▸ **AIM OF THE TASK**
Below are records. Find each line in them that holds the word "when" and copy it.
╔══
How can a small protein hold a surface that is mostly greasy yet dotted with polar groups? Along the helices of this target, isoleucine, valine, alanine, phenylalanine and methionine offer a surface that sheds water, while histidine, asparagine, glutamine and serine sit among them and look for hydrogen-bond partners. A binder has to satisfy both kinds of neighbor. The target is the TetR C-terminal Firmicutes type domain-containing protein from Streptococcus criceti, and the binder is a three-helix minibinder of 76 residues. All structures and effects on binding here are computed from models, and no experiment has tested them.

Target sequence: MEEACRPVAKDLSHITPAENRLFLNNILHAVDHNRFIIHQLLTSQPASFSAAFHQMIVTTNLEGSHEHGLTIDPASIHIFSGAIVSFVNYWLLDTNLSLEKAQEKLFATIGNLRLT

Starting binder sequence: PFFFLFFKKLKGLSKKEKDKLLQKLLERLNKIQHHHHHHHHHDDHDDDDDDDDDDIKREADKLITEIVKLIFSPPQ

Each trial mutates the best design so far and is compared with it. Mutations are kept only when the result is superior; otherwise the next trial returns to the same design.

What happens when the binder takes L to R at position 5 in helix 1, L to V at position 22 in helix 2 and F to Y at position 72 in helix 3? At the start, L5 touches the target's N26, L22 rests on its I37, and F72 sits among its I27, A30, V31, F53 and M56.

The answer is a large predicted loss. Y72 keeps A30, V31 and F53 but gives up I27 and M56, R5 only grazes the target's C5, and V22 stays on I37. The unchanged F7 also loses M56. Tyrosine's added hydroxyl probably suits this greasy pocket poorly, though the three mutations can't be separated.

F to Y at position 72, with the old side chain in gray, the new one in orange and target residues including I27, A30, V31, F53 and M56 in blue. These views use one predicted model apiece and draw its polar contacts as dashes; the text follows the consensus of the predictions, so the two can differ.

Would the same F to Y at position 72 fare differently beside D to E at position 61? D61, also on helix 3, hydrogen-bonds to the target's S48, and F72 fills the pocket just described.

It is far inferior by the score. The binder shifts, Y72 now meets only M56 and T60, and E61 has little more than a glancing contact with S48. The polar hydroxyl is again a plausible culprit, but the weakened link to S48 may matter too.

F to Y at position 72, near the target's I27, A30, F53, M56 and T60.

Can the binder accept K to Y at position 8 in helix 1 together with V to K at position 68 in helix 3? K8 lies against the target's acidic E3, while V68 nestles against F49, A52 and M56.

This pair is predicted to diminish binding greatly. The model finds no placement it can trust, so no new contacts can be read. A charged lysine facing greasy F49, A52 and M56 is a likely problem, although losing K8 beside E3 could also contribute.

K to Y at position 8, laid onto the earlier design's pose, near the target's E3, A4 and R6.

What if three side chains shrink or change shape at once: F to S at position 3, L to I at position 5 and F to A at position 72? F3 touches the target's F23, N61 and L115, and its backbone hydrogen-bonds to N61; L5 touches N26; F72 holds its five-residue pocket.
╚══
▸ **FINISHED TASK**
Each trial mutates the best design so far and is compared with it. Mutations are kept only when the result is superior; otherwise the next trial returns to the same design.
What happens when the binder takes L to R at position 5 in helix 1, L to V at position 22 in helix 2 and F to Y at position 72 in helix 3? At the start, L5 touches the target's N26, L22 rests on its I37, and F72 sits among its I27, A30, V31, F53 and M56.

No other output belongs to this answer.